Records contained in a dataset:
▼
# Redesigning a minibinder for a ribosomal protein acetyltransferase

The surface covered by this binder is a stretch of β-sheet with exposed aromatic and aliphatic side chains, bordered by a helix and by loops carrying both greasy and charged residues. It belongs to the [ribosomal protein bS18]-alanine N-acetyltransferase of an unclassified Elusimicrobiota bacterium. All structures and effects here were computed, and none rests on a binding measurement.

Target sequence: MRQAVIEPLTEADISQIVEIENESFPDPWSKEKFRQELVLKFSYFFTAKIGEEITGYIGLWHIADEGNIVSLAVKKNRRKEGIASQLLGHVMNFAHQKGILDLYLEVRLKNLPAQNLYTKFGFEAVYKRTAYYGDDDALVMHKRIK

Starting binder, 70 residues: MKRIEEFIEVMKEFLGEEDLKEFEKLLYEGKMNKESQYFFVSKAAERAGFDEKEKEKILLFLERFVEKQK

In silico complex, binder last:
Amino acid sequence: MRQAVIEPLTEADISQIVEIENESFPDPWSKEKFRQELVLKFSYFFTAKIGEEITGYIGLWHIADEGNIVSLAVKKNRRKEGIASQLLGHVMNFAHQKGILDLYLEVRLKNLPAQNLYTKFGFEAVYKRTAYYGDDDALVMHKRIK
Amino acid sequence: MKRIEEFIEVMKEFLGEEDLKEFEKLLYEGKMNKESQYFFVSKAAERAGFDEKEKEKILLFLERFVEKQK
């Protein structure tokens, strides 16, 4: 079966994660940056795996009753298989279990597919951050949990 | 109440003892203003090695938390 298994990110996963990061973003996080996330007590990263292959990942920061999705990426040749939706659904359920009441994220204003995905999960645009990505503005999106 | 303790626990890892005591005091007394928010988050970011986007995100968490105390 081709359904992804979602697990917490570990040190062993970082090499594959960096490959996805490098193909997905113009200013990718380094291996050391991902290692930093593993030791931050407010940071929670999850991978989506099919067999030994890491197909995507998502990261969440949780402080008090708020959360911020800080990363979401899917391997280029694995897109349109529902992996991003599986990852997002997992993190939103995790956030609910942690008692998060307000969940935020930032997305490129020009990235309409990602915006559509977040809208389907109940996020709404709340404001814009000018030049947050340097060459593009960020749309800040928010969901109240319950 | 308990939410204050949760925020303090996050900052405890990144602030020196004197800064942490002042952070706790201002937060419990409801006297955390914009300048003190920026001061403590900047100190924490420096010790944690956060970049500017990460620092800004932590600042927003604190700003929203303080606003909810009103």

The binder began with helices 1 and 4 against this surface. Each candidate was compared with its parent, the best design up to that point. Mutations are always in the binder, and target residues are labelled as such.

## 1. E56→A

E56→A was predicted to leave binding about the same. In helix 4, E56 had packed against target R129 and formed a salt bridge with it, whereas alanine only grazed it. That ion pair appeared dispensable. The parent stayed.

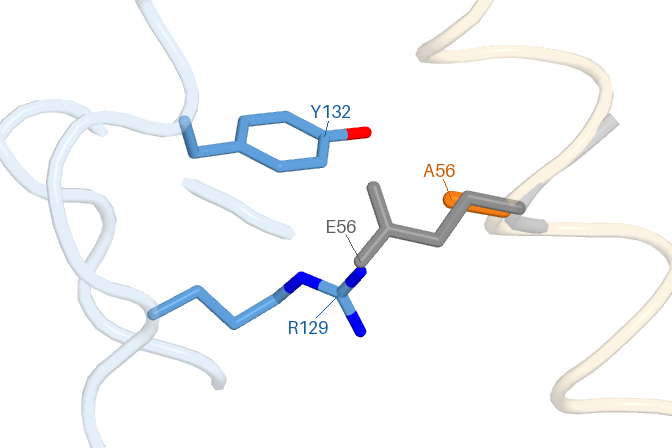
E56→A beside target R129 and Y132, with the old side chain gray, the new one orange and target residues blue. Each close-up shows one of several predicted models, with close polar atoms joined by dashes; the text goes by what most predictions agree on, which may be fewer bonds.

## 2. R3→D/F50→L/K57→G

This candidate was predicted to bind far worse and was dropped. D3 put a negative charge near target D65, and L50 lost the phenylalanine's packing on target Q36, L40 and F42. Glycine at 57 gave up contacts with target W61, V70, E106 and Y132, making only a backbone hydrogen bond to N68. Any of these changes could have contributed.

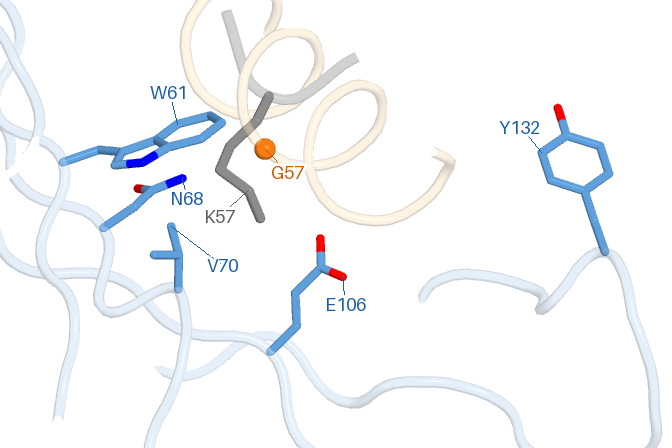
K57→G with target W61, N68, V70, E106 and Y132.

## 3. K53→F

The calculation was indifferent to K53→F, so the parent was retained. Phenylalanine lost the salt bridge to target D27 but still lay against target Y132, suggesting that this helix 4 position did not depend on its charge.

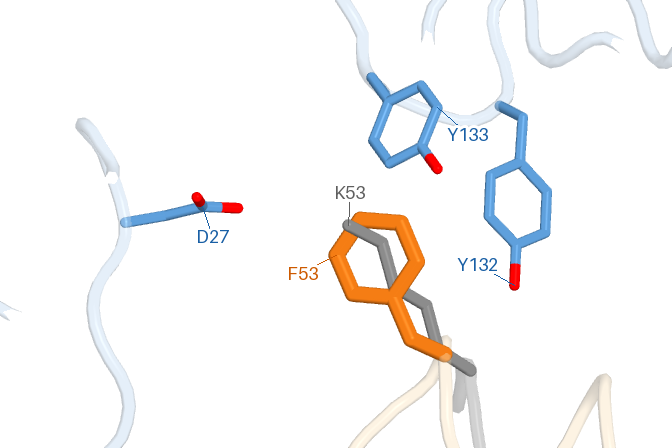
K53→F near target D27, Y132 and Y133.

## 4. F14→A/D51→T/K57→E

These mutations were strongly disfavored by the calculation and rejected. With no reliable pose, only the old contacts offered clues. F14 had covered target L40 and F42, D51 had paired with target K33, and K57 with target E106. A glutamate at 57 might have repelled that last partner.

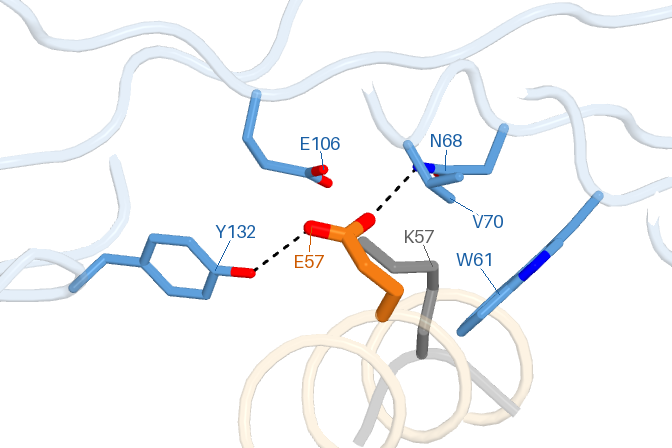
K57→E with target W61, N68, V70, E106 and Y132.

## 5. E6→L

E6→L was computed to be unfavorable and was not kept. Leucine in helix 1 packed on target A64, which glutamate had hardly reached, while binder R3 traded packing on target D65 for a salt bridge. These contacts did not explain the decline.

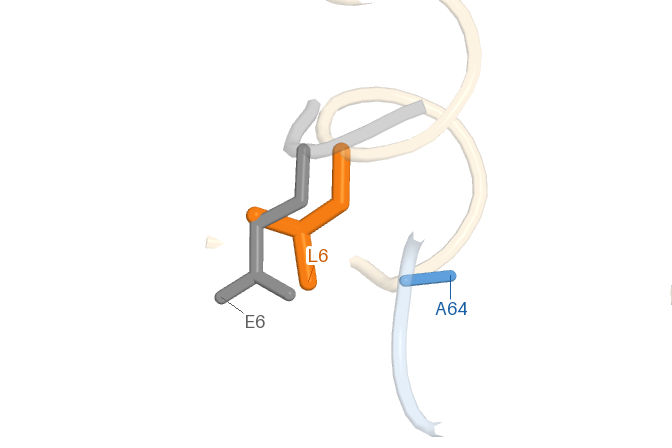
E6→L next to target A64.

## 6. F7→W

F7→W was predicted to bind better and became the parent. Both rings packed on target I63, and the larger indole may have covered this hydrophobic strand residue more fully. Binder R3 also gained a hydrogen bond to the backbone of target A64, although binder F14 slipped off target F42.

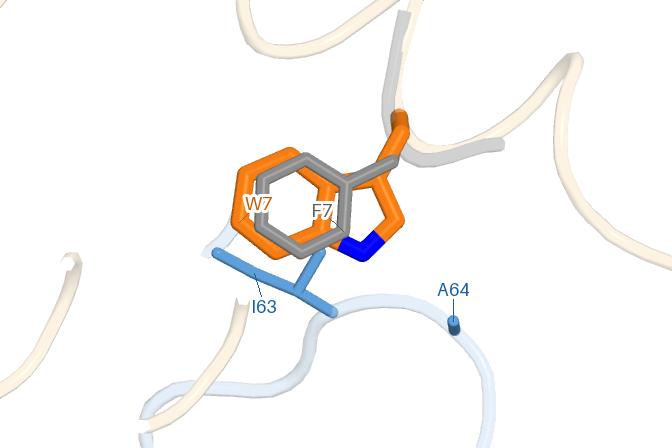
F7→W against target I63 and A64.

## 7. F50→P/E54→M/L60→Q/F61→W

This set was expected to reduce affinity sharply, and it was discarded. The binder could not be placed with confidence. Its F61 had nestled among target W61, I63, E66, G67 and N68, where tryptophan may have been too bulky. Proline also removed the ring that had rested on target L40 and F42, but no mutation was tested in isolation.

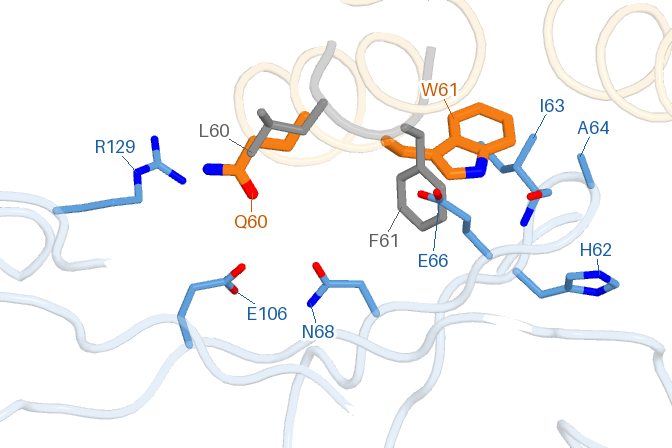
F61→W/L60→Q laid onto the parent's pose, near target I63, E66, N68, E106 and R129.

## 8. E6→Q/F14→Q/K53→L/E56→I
▲
▶ [ASSIGNED TASK]:
Starting at the line that contains "The binder began" and stopping after the line that contains "## 1. E56→A", write out every line exactly as it appears above, and no other line.

▶ [YOUR RESPONSE]:
The binder began with helices 1 and 4 against this surface. Each candidate was compared with its parent, the best design up to that point. Mutations are always in the binder, and target residues are labelled as such.

## 1. E56→A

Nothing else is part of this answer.